O duelo com o Inter marcará a estreia de Gustavo Florentín na casamata da Ilha do Retiro. Contratado para o lugar de Umberto Louzer, o paraguaio é o terceiro técnico do Sport nesta temporada, e chega ao clube com a responsabilidade de revolucionar uma campanha que encerrou o primeiro turno na antepenúltima colocação, com a segunda defesa menos vazada, mas dona do pior ataque. Na Ilha do Retiro, o Inter disputa a 20ª rodada do Brasileirão, primeira do returno, que foi analisada pela Rádio Colorada em entrevista com Antônio Gabriel, setorista rubro-negro pelo Escrete de Ouro da Rádio Jornal, de Pernambuco. Confira o papo e, na sequência, fique por dentro de tudo sobre o duelo!
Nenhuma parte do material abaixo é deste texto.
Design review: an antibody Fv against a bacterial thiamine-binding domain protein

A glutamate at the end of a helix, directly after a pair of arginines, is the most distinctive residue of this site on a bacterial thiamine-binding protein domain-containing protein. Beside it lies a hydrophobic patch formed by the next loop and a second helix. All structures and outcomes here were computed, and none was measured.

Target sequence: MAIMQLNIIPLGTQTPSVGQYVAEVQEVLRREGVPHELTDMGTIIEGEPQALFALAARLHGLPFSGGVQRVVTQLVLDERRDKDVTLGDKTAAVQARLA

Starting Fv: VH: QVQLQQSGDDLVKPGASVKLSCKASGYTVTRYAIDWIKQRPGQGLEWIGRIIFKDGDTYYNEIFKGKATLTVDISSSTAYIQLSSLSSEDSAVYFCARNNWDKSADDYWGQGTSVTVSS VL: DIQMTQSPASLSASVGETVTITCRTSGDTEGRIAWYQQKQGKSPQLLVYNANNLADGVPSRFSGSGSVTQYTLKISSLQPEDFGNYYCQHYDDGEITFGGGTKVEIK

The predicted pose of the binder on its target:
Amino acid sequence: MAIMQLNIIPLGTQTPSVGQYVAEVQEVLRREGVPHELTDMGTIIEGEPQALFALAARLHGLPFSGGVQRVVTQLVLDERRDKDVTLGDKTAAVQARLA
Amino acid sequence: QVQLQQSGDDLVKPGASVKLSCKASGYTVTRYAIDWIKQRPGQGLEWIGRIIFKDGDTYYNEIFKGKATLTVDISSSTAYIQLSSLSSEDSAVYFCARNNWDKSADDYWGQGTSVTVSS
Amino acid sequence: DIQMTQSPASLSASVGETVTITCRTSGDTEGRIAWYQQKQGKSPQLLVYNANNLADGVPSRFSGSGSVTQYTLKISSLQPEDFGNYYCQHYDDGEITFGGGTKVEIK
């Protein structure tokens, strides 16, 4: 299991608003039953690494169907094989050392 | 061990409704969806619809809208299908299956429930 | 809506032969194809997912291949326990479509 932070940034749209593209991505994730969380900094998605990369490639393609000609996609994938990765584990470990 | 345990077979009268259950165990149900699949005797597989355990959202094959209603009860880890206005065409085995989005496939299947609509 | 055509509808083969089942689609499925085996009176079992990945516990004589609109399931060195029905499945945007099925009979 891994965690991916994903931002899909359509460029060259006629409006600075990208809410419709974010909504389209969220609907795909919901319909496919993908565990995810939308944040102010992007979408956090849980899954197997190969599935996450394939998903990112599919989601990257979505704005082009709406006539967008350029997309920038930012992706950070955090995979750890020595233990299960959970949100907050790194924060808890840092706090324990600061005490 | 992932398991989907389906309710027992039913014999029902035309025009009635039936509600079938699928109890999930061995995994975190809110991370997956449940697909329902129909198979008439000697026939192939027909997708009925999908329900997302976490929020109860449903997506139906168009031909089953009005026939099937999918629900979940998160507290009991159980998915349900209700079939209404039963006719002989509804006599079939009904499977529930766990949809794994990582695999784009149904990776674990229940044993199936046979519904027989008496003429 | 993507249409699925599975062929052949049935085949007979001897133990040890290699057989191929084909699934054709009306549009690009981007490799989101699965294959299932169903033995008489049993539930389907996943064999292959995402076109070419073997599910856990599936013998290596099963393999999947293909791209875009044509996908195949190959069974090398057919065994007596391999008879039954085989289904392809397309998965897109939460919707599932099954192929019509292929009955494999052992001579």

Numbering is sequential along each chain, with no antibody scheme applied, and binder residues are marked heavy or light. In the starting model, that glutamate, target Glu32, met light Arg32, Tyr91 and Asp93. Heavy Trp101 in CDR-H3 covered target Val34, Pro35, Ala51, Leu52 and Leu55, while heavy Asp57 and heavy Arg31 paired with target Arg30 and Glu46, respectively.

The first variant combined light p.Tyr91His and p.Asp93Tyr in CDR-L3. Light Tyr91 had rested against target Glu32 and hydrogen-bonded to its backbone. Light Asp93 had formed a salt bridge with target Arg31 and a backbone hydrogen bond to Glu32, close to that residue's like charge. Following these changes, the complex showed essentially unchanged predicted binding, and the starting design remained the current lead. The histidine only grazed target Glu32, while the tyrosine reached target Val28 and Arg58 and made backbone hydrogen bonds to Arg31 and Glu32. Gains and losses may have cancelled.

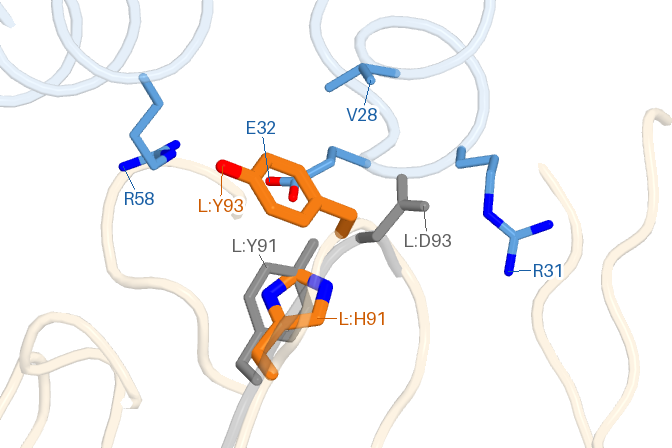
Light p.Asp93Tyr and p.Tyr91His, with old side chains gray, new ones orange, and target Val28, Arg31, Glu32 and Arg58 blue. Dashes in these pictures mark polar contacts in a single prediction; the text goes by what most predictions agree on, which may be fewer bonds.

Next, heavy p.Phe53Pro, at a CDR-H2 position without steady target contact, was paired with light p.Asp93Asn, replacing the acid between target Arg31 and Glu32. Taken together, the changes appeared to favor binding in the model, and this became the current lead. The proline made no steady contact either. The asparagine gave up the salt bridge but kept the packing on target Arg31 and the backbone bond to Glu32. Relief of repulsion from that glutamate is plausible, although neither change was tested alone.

“O Sport tem o pior ataque, e só fez dois gols na Ilha do Retiro. Umberto Louzer não conseguiu resolver esse problema, mas deu a consistência defensiva. Assim, o Florentín chegou para resolver o ataque. No primeiro jogo com ele, deu para ver pouca coisa, não dá para bater o martelo, mas se percebeu um time muito mais vertical e objetivo. No geral, é um time difícil de tomar gols, mas, também, difícil de marcar" disse Antônio.

Diferente do Inter, o Sport foi a campo no último final de semana. Primeiro jogo disputado sob o comando de Florentín, o empate sem gols com o Athletico-PR deixou boas impressões na torcida do Leão. Mais do que a atuação competitiva na Arena da Baixada, porém, as esperanças para a luta contra o rebaixamento também têm sido renovadas, de acordo com Antônio, pelo retorno de peças importantes ao elenco. “O Florentín está tendo uma sequência de jogos espaçados, e conta com a totalidade do elenco. Isso é muito importante, faz com que se analise melhor as características do grupo. Um paraguaio que veio do The Strongest-BOL não conhecia a totalidade do futebol brasileiro. Então, ter as opções é algo que facilita. Esse começo de trabalho carrega uma sorte importante que o Sport não vivia nessa temporada.”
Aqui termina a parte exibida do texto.